Foley’s third step is “use resources more efficiently.” He identifies the positive changes that conventional agriculture has made in this direction with the targeted use of fertilizers and pesticides through the use of GPS and soil testing. Foley also notes the benefits that organics can bring “by incorporating cover crops, mulches and compost to improve soil quality, conserve water and build up nutrients.” Foley argues that “advances in both conventional and organic farming can give us more ‘crop per drop’ from our water and nutrients.”
The first three steps are ones that primarily depend upon the actions of farmers. The fourth step, “shift diets,” is in part targeted at consumers in the developed countries. In a call to change that certainly will draw the ire of the producers of animal protein, particularly beef, Foley calls for the adoption of a less meat-intensive diet. And then by calling for a reduction in the use of food crops and land for biofuels, he will incur the wrath of crop farmers. Both of these actions are aimed at increasing the percentage of crop production that goes to providing additional food without increasing the land area devoted to agriculture.
Fifth, Foley argues for reducing waste. When it comes to waste, we are all familiar with the need to improve harvest techniques and storage techniques in the developing world. Foley points out that “in rich countries most of that waste occurs in homes, restaurants or supermarkets … Consumers in the developed world could reduce waste by taking such simple steps as serving smaller portions, eating leftovers and encouraging cafeterias, restaurants and supermarkets to develop waste-reducing measures.” He says, “of all of the options for boosting food availability, tackling waste would be one of the most effective.
“Taken together, these five steps could more than double the world’s food supplies and dramatically cut the environmental impact of agriculture worldwide.
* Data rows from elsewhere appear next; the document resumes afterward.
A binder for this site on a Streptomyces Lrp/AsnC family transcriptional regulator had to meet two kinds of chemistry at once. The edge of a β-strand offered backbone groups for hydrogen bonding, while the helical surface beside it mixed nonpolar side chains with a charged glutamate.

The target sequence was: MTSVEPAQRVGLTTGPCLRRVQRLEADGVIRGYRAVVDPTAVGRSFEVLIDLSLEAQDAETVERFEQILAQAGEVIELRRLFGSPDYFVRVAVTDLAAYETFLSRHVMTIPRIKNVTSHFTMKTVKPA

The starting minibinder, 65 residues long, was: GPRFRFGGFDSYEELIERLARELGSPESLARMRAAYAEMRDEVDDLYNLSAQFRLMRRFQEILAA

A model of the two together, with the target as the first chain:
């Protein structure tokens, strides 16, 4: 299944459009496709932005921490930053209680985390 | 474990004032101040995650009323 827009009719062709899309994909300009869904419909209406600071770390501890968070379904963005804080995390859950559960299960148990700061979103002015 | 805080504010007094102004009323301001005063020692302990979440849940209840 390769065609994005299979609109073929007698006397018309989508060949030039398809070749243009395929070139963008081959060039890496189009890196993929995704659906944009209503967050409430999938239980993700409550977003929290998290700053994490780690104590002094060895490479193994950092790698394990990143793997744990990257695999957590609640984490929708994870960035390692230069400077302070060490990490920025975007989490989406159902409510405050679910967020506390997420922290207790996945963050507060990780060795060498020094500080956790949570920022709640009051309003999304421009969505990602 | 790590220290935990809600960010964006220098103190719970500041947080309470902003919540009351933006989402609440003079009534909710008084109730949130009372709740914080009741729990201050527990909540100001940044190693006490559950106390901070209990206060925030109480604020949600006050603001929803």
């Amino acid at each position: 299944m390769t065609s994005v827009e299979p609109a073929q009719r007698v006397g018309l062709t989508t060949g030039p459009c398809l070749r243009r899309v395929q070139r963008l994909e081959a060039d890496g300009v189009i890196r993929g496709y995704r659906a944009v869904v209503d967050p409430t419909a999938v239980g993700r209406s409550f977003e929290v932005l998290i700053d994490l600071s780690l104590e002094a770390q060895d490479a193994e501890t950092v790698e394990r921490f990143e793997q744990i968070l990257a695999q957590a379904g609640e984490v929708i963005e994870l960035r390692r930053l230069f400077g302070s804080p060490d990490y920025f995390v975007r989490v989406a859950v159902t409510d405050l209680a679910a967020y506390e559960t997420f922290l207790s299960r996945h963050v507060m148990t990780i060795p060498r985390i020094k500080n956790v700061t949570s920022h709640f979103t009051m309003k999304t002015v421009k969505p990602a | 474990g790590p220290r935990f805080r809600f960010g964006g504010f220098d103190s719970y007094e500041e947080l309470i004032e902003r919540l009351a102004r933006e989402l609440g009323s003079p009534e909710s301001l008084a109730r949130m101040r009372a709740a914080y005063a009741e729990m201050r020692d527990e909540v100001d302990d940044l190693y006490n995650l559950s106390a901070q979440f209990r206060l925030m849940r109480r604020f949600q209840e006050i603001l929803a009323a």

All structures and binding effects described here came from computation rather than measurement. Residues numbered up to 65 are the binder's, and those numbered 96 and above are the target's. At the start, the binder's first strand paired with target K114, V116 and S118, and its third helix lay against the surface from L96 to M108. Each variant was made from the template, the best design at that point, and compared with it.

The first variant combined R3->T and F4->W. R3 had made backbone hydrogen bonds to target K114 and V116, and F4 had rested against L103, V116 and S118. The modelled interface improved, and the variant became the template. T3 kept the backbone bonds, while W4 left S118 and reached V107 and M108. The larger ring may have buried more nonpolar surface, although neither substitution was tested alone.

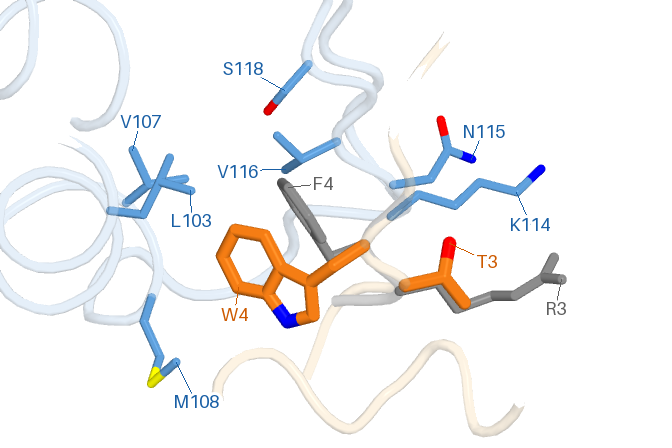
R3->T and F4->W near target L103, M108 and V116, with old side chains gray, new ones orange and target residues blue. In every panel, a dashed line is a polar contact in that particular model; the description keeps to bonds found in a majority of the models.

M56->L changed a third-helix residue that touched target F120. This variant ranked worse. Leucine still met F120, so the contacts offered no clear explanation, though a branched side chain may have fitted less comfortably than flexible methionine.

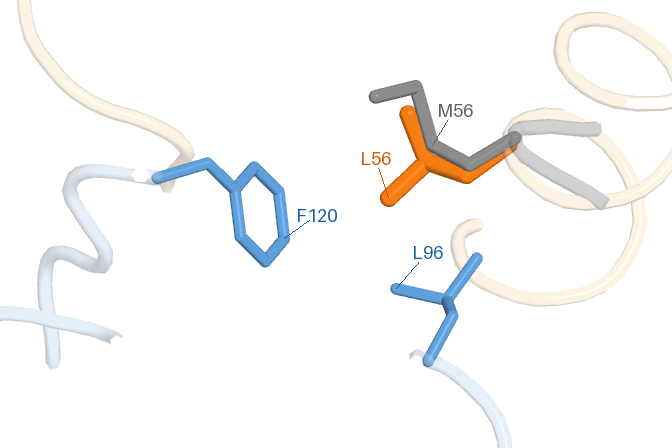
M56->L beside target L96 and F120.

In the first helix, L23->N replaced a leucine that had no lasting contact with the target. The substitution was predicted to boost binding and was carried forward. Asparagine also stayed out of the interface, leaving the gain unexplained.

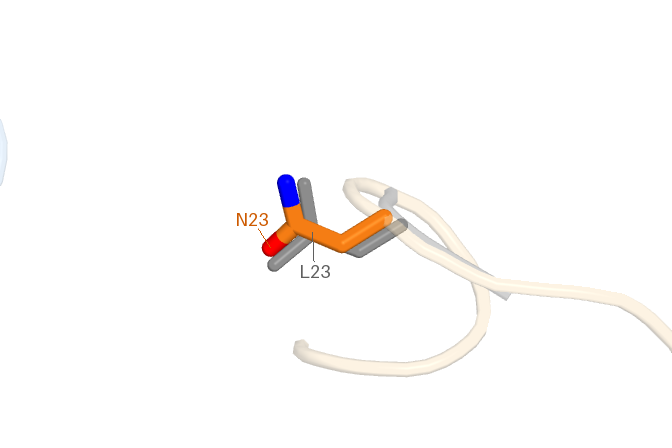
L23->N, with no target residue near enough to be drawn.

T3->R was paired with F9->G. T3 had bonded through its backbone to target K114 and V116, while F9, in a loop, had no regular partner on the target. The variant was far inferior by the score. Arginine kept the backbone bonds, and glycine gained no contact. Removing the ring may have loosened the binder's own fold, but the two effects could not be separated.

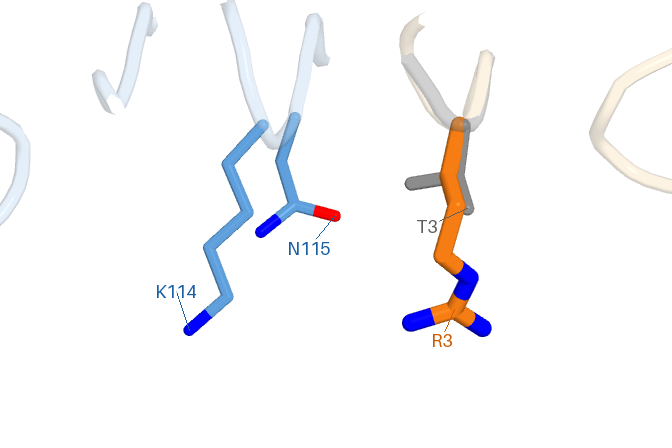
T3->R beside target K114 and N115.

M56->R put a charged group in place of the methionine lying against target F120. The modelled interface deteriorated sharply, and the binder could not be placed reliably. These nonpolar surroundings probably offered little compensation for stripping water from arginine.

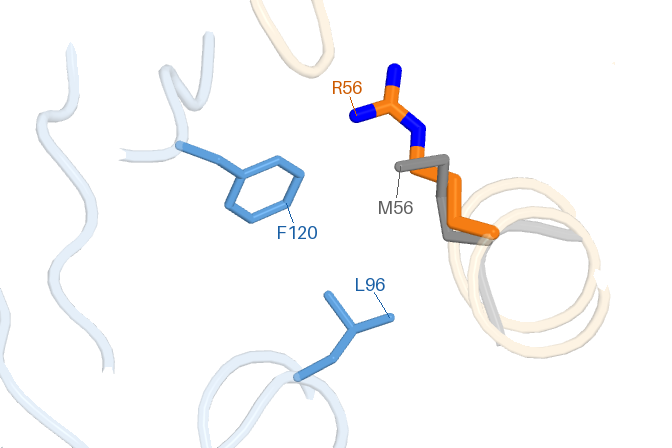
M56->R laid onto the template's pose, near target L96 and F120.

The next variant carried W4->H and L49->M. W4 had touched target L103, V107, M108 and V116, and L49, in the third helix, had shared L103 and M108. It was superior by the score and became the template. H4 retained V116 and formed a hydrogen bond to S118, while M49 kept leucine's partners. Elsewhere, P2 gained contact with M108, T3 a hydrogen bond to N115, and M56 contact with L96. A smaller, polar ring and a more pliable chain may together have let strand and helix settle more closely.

But it won’t be easy. These solutions require a big shift in thinking. For most of our history we have been blinded by the overzealous imperative of more, more, more in agriculture — clearing more land, growing more crops, using more resources. We need to find a balance between producing more food and sustaining the planet for future generations.”
Editor’s note: Ray is the director of the Agricultural Policy Analysis Center at the University of Tennessee. Schaffer is a research assistant professor at APAC.